Using Puctuation To Define Relationships
As we have learned from previous chapters, the only way to be successful sentence is to be an independent clause, and have the ability to stand on your own. You have your syntactical parts in order with your subject, verb, and complete idea. Now that you are healthy and whole, you can choose to rock your independent self or make connections with other clauses.
Hooking up with other sentences is tricky business. You can easily land in messy territory not knowing if you’re friends, friends with potential, actually an item, or fear of all fears, finding yourself in that relationship with no boundaries and no one can tell where you end and the other begins. Not every sentence is the same, so you can’t use the same punctuation with each. Let’s take a look at the different punctuation and see how you can use them to define your relationships.
The Period: This is the most common type of relationship, and therefore the one you will use the most. Most other sentences are going to just be friends and acquaintances.

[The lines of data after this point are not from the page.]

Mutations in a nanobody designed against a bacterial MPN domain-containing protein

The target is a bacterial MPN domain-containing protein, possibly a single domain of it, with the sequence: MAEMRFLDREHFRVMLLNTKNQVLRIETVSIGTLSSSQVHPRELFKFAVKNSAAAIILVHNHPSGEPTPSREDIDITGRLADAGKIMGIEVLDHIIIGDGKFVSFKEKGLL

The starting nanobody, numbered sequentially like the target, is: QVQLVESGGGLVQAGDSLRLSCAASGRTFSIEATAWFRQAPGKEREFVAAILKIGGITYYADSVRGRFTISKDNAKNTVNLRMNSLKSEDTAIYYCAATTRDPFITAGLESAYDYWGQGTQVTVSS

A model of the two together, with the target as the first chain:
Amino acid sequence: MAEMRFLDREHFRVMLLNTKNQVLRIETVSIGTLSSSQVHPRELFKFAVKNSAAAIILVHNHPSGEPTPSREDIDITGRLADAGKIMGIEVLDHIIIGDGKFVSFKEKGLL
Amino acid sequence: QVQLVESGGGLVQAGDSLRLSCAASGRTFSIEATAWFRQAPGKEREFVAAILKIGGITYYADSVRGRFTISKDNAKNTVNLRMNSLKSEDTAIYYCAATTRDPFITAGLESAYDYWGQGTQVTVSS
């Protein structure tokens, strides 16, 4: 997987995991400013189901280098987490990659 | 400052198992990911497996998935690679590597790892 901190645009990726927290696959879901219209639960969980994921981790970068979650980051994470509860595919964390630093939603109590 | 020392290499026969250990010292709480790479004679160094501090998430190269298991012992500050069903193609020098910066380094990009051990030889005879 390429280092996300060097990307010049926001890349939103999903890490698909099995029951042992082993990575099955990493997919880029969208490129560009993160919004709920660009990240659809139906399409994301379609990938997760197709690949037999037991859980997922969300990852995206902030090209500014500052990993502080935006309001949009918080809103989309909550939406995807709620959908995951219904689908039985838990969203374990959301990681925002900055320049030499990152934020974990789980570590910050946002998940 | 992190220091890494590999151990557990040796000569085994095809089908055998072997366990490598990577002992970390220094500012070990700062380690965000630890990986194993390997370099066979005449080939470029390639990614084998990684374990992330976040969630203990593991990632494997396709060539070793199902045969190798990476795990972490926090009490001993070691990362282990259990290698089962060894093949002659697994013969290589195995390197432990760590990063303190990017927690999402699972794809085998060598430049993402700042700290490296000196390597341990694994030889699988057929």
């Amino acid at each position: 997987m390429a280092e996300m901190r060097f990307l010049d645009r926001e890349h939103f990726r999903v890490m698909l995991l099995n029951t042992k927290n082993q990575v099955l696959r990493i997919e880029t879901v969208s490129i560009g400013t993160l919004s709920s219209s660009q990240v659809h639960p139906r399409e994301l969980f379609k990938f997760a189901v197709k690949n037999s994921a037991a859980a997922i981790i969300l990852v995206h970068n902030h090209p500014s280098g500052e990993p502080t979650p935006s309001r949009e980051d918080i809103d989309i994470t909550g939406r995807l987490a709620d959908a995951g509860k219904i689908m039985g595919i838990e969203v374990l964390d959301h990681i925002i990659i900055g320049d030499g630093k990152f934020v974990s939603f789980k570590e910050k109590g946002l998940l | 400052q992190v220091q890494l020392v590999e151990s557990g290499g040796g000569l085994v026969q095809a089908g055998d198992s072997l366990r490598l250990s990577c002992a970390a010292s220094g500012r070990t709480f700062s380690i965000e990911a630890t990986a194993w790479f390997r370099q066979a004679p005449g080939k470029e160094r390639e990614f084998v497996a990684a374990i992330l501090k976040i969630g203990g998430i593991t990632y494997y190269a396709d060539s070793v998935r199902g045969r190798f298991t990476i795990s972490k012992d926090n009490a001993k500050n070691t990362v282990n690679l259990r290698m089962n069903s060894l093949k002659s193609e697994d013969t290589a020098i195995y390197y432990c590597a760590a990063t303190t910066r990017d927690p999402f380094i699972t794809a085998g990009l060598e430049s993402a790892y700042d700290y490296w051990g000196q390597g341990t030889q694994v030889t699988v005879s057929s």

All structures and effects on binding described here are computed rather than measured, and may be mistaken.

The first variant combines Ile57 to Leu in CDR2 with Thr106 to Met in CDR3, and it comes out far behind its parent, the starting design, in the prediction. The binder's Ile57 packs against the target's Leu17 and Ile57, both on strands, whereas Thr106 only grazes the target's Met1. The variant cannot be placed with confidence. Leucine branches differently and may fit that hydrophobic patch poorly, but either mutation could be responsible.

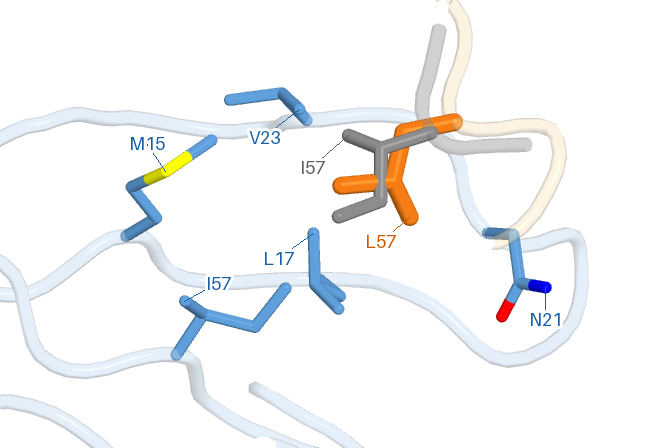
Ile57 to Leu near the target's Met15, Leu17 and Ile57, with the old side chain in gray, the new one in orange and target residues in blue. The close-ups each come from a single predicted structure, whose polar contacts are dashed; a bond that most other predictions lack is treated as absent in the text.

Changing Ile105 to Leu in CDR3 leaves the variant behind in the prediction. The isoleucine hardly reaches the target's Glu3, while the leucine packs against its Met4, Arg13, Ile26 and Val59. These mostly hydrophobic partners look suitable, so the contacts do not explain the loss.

There’s no need to hook up, and the period says “I am me and you are you”. You remain single, but value what others have to offer.
The Semi-Colon: The semi-colon is reserved for friends with potential. This is for when being separated by a dot and two spaces is not enough, because you have found another independent clause that you connect with. You share the same ideas. The other completes or elaborates on your thoughts. It’s wonderful and magical to have found someone who has the same interests you do. However, the semi-colon is for special relationships only.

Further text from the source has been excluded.